Tal y como afirmó Frederick Reichheld “sin unos empleados leales es imposible mantener una base de clientes leales”, es por esto que dentro de una empresa debemos realizar todos los esfuerzos que estén en nuestra mano para fidelizar a nuestros empleados de forma directa y permanente.
Fidelizar con beneficios sociales
Hay diversas formas de fidelizar al trabajador: puede estar dirigida a la consecución de objetivos, puede ser monetaria o a través de beneficios sociales… Fidelizar a través de beneficios sociales tiene como objetivo hacer la vida del empleado lo más cómoda posible para que éste no sienta la tentación de, ni siquiera, buscar otras opciones de empleo.
Atención a los líderes
Nuestra plantilla debe sentirse totalmente a gusto en su puesto y con sus retribuciones, pero debemos centrar nuestra atención en algunos perfiles que son más susceptibles de buscar el cambio.
Los empleados entre 30 y 44 años son los que están llamados a ser los líderes de grupo en un futuro, si además son personas con dotes de mando, eficaces y necesarias, es muy probable que otras empresas se interesen en sus servicios. A este sector es al que más atención debemos prestar, siempre sin olvidar al resto.
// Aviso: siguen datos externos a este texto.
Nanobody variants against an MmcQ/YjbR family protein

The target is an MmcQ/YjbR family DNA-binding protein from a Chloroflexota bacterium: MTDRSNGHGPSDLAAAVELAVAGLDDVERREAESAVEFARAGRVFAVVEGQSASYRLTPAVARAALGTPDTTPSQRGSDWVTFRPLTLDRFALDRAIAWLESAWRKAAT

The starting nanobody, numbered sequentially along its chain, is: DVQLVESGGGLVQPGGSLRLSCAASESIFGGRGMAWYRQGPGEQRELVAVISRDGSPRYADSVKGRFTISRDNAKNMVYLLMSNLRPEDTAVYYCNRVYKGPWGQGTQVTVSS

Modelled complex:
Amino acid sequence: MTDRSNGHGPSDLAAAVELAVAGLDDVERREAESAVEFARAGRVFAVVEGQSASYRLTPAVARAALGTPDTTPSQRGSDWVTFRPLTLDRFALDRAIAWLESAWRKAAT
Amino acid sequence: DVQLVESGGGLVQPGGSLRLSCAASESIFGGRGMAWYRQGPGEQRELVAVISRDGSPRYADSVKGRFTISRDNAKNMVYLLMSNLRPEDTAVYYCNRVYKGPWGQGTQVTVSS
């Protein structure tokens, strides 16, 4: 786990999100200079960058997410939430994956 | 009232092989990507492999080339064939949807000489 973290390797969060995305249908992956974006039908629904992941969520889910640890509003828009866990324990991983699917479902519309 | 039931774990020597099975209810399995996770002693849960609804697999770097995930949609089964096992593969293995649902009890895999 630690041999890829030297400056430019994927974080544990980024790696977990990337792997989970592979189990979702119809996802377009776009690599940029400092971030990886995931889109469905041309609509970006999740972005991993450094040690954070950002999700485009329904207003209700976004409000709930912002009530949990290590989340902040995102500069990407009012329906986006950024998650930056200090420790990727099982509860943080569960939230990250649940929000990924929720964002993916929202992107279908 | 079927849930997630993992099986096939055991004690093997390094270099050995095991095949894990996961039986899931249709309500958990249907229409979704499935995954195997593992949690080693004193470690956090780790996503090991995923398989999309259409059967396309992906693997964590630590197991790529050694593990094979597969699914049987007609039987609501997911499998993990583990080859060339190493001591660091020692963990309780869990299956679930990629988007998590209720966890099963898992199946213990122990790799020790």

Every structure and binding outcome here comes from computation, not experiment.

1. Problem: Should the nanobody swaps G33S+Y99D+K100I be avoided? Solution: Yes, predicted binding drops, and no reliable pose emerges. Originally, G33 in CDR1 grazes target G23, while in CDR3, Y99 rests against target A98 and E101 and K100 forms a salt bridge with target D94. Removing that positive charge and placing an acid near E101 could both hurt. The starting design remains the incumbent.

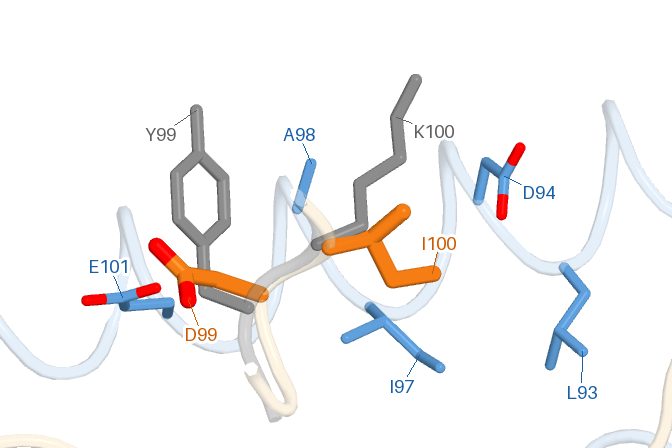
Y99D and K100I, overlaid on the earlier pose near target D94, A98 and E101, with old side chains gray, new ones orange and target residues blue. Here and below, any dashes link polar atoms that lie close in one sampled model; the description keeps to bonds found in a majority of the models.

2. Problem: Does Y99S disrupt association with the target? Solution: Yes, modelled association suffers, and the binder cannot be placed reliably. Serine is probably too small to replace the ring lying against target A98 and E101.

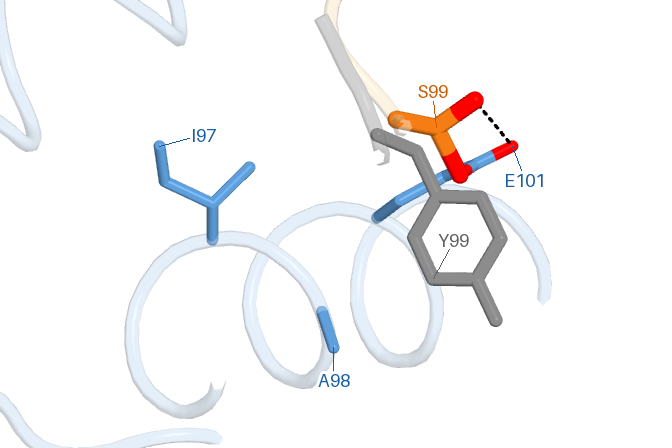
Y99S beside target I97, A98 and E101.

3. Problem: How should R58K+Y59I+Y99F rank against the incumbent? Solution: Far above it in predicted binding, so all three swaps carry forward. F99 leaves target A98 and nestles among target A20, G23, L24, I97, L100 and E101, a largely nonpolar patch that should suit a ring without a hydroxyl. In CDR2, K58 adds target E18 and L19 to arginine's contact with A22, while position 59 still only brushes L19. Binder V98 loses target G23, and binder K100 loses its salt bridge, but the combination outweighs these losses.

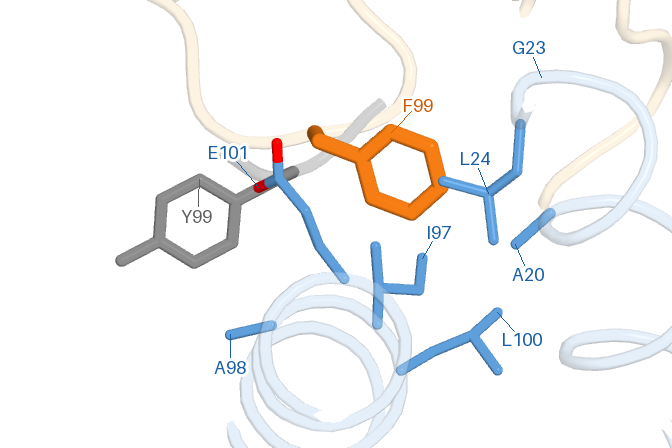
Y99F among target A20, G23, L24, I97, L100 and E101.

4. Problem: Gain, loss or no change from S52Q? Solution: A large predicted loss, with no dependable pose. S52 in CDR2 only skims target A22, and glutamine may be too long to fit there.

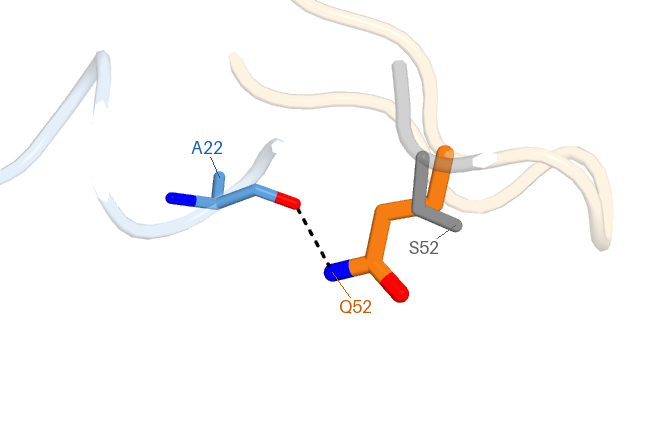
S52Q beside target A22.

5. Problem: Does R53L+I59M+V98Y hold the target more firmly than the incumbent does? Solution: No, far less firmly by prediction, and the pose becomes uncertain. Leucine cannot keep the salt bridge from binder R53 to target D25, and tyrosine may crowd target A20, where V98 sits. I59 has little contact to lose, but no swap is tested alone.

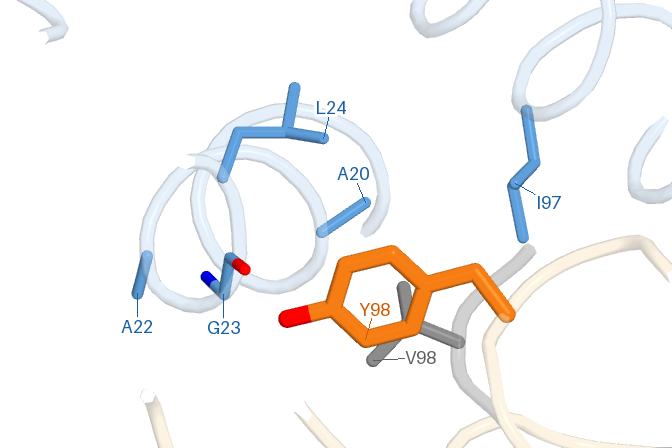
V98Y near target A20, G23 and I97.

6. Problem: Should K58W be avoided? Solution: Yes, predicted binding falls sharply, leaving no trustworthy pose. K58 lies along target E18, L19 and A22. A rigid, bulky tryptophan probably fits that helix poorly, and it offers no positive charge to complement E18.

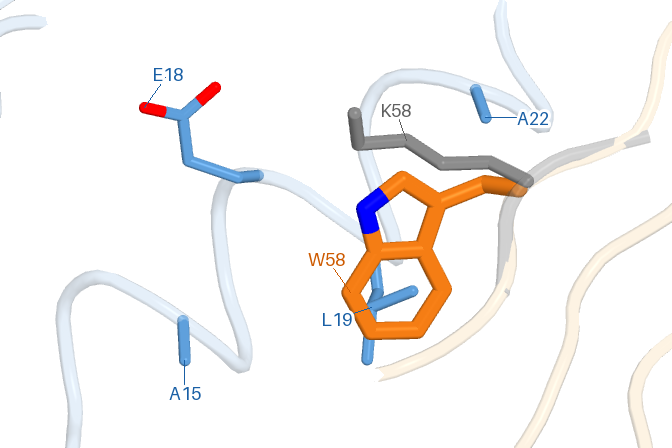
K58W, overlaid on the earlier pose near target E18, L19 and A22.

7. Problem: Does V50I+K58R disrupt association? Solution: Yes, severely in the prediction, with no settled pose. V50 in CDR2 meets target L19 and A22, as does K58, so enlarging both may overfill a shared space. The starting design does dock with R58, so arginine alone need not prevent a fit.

Recompensar el trabajo en equipo
Otro punto que debemos tener en cuenta a la hora de planificar la fidelización de nuestros empleados es recompensar el trabajo en equipo. Es obvio que no debemos dejar de premiar los objetivos individuales, pero si valoramos y gratificamos el trabajo en equipo es posible obtener algunos éxitos en campos como la mutua ayuda, el compañerismo y el buen ambiente de trabajo, conceptos que aportan siempre a la hora de fidelizar.
Es por esto que debemos abordar la fidelización desde diversas perspectivas, individuales y colectivas, que hagan la permanencia en la empresa los más grata posible.